第三,社会危害性基于对他人产生的直接危害结果当做基础评价标准。刑法层面的社会危害性,关注重点为负价值评价的目标存在怎样的问题,通过各不相同的评价目标为主要基准,会致使在相应刑法问题中呈现出各不相同的最终结论。本文基于自由主义刑法理念,强调对个人的刑法保护,因此通过相应的标准原则,对社会危害性概念做出界定,避免国家权利对个人自由产生相应的侵犯。所以,社会危害性评价标准原则仅局限在行为对他人产生的直接危害结果。可分解为如下:首先,刑法层面的社会危害性对他们产生的直接危害。这也表示,不以不具备刑法层面的社会危害性,原则上不可当作犯罪进行处罚,前文已有论述。其次,社会危害性评价,需基于评价行为产生的危害结果当作标准原则,对行为与行为的反伦理性评价,则需视作例外。危害结果涵盖实害以及危险,物质性危以及精神性危害结果。刑法层面危害结果基于实际、物质危害结果当作评价目标。所以,刑法切不可仅以行为违背伦理或是行为人存在主观恶性当作基础,以此运用刑罚。此外,精神性危害,无法做出精准把握,交易导致刑罚权出现扩张问题,刑法需重点基于物质性危害结果当作具体标準原则,对未遂犯、侵害精神利益与危险犯等犯罪,则属于刑法层面存在相应的例外。

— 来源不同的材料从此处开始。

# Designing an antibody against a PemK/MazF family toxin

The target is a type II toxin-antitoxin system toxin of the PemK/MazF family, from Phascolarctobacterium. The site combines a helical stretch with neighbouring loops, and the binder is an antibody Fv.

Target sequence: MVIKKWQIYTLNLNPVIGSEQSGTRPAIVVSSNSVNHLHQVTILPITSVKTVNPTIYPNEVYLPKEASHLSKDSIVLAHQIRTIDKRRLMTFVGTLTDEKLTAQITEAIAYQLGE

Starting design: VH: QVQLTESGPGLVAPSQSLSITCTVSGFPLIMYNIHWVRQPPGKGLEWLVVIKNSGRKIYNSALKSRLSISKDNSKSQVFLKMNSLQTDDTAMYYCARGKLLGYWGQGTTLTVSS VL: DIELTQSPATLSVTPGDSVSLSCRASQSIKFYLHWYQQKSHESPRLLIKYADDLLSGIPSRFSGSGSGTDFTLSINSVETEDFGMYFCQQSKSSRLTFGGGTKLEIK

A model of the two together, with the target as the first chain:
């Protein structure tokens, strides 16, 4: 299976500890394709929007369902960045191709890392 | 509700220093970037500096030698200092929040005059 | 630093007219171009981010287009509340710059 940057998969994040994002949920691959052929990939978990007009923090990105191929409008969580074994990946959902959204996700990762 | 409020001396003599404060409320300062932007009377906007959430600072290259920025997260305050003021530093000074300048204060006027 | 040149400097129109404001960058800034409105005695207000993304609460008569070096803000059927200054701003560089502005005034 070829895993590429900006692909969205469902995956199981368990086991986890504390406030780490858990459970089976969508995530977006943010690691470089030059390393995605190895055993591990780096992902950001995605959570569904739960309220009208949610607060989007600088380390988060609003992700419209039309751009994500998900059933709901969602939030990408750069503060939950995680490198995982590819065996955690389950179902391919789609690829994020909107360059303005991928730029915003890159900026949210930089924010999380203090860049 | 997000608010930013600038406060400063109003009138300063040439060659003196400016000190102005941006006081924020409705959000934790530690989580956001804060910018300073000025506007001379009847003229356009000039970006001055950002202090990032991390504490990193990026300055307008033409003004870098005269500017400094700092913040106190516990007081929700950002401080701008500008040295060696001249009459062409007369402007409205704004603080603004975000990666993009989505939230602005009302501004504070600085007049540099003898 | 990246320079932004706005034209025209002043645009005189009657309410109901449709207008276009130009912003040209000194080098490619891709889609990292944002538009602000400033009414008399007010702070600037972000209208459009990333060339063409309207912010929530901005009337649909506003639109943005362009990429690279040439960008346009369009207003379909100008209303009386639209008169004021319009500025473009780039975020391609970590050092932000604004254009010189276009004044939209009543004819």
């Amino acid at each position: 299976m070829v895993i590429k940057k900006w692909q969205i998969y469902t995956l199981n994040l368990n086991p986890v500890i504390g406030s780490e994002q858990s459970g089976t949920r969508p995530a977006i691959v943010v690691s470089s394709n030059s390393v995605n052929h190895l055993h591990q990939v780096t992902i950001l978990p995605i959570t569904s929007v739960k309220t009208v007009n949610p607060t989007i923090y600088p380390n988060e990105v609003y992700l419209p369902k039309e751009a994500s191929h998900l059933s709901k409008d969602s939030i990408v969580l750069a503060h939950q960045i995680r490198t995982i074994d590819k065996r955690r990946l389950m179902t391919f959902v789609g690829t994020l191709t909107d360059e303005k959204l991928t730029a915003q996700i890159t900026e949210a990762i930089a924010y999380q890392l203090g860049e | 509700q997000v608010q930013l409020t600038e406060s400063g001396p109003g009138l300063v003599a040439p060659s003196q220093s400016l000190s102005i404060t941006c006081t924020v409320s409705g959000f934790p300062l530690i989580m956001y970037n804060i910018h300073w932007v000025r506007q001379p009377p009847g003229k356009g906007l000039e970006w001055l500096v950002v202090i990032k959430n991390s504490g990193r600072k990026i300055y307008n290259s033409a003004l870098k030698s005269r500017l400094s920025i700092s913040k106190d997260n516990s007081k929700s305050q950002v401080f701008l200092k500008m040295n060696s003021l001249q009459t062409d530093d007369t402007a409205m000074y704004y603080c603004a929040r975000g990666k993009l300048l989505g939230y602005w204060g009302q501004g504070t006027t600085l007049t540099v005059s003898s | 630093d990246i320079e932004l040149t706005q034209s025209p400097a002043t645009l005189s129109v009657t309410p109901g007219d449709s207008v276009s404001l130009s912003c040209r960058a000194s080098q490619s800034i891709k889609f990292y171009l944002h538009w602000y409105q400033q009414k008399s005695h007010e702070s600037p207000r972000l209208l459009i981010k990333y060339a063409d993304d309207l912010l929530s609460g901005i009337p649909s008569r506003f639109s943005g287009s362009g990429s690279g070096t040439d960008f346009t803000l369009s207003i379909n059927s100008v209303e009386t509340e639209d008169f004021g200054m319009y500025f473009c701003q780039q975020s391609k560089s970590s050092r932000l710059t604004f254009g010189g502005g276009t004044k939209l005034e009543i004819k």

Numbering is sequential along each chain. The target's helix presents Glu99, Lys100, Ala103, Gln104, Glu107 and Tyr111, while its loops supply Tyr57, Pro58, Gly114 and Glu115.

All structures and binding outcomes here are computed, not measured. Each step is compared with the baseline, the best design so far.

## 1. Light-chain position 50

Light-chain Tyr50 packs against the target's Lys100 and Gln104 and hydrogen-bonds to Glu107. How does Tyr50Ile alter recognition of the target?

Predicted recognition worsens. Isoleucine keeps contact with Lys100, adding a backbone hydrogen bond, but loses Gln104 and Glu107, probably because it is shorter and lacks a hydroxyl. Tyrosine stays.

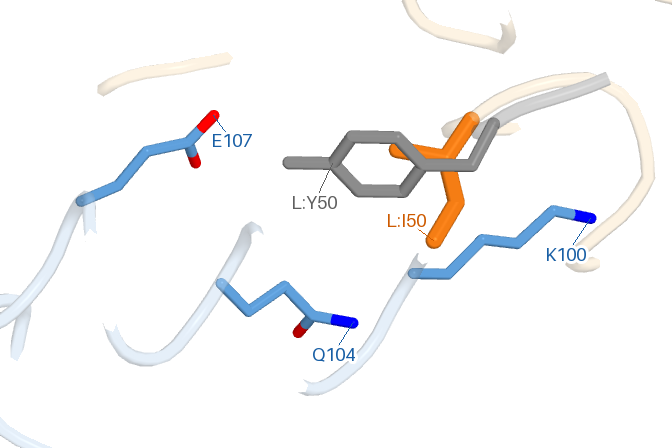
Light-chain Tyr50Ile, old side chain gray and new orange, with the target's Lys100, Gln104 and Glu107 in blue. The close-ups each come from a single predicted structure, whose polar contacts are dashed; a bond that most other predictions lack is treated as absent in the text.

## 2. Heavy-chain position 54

第四,刑法层面的社会危害性,务必是量达到严重程度方可定义为社会危害性。《刑法》第13条但书做出明确具体规定,被认为是对量的具体标准规定。我国《刑法》第13条但书与分则个罪定量因素的具体标准规定,基于总体为入罪设定相应具体量的标准,所以我国刑法理论较为健全完善。如此,我国刑法层面的社会危害性兼具质、量的具体内容,仅仅存在危害不过并没有达到刑法标准规定的具体范围情况下,行为并不具备刑法层面的社会危害性,所以不将其当作犯罪。三、结论
综上所述,犯罪的社会危害性范围与内容并非没有边界,是通过刑法做出具体规定,存在相对的确定性。基于刑法,对社会危害性概念做出相应的界定,对刑法具有十分重要的影响。同时,对社会危害性的具体量度,要求立法者对刑法做出相对明确的标准规定,更加要求学者以及司法人员根据个案情况做出全面综合的判定。